Details — Click to read
Designed by Josephine Taylor, 2020
Lyrics by Yoko Ono, 1973
Paper kozo, typeface Pyramid, also used by Ono in Grapefruit, 1964
Binding by Erin McAdams, San Francisco
Edition of 5 + 2AP
Artist statement:
ONO (White) is a tribute to Yoko Ono’s visionary work across genres, including her conceptual art, performance art, print, and music. Embedded in the small book are nods to many Ono works that came into being in the late 60’s-early 70’s, but which have been recreated in the past decades. These include, but are not limited to, White Chess Set (1966/2015); Cut Piece (1964, reenacted by Peaches in 2013 under Ono’s direction); Painting to See the Skies (1964) and her Sky Pieces (2019); “Now or Never” from her album Approximately Infinite Universe (1973) and rerecorded for album Warzone (2018); and her first book of conceptual instructions, Grapefruit (1964/2000).
Ono has always been a feminist icon to me, firmly committed to her own work prior to her partnership with John Lennon, during it, and long after his death into the present day. Her lifelong archive of work refutes stereotypes based on gender, nationality, class, cultural identity, and age. Her work has always been, and continues to be, genre-bending, radical, visionary, and demanding. Her work upends traditional roles of the artist and “viewer”, and in doing so, models alternatives that can be applied to opposing factions in times of war, and gender dynamics.

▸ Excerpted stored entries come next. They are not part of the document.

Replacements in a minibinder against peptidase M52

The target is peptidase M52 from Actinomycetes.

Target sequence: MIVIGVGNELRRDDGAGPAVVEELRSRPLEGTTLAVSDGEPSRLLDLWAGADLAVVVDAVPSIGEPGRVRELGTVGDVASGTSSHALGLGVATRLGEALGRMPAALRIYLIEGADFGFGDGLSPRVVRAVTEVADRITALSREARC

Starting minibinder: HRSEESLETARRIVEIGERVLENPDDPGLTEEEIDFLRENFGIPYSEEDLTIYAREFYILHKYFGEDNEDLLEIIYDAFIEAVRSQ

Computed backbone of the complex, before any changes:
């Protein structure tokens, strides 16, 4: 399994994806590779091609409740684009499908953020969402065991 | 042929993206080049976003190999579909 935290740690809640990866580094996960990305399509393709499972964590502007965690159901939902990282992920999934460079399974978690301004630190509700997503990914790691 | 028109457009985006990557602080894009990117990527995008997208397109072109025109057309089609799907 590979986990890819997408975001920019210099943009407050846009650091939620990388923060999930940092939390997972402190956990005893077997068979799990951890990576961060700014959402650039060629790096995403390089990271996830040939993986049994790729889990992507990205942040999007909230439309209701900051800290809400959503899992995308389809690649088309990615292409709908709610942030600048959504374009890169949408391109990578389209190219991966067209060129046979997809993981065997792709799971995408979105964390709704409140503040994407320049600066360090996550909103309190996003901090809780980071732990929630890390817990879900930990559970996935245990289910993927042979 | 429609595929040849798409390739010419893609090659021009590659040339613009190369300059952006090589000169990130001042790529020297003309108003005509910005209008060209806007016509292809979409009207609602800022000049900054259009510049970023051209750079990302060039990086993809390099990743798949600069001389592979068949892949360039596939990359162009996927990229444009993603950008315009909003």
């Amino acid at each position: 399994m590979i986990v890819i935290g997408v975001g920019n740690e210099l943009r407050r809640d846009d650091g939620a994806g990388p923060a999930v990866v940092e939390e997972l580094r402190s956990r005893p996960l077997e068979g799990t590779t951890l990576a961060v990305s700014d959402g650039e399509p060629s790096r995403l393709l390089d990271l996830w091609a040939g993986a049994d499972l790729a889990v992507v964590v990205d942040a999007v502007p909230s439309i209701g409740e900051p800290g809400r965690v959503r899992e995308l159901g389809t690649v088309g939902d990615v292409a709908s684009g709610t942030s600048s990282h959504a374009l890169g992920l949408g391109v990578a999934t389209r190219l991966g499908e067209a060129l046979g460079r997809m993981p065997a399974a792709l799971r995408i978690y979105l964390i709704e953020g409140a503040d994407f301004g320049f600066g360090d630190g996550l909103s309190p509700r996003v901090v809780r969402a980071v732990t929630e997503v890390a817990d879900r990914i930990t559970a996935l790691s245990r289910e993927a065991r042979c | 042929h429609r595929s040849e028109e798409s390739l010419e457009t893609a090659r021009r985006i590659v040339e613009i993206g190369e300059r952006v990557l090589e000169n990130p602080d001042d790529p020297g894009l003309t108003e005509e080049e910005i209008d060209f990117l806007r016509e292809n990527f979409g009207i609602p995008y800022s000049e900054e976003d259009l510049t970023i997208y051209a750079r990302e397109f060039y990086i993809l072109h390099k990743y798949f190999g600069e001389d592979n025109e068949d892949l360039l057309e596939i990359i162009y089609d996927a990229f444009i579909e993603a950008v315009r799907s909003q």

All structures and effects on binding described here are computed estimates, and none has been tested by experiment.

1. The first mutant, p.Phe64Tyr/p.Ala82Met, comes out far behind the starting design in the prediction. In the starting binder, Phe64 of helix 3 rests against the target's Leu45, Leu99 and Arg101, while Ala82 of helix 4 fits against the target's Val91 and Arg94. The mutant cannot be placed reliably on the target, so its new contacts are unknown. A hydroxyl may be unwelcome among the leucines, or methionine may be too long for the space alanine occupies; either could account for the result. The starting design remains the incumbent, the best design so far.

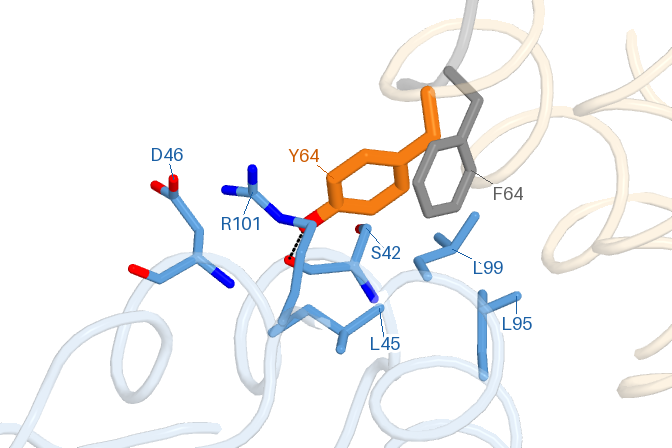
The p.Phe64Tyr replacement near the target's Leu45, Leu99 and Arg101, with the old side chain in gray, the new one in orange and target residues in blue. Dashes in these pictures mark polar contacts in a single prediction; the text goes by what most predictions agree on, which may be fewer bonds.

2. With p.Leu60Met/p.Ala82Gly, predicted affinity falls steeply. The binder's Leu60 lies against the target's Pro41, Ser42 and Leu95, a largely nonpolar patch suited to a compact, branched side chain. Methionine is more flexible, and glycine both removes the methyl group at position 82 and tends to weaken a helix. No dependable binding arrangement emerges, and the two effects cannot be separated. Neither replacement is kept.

Thinking about a making a portrait of Ono, it didn’t make sense to draw her likeness. Ono’s practice has never emphasized superficial concerns nor been intricately connected to Ono herself, her face, her body. Ono’s work is rooted in thought, in clouds, in sky, in words, in entrusting the participant to do the work. So that’s what I wanted to make a portrait of. Listening to her song “Now or Never”, first recorded in 1973, it sounded as if it could have been written today, about where we stand as humans in 2020. There is a slow, deliberate cadence to the song, an emphasis on each word. It requires patience from the listener. Listening to it, I imagined the lyrics as a book. I imagined reading one word per page, and I imagined the amount of labour and time required of the reader.
The book is composed of 10 sheets of paper, folded so that the majority of the pages can only be seen when the reader cuts the edges themselves. This act makes the reader the author, too. The reader could choose to cut only a few pages, and in doing so, they would be authoring an entirely new version of the lyrics. There is also a permanence in doing so, counterbalanced by the impermanence of paper. The letters are burned into the page, and when a single page is held up to the sky, you can see the light through the burned words. The words become made of sky.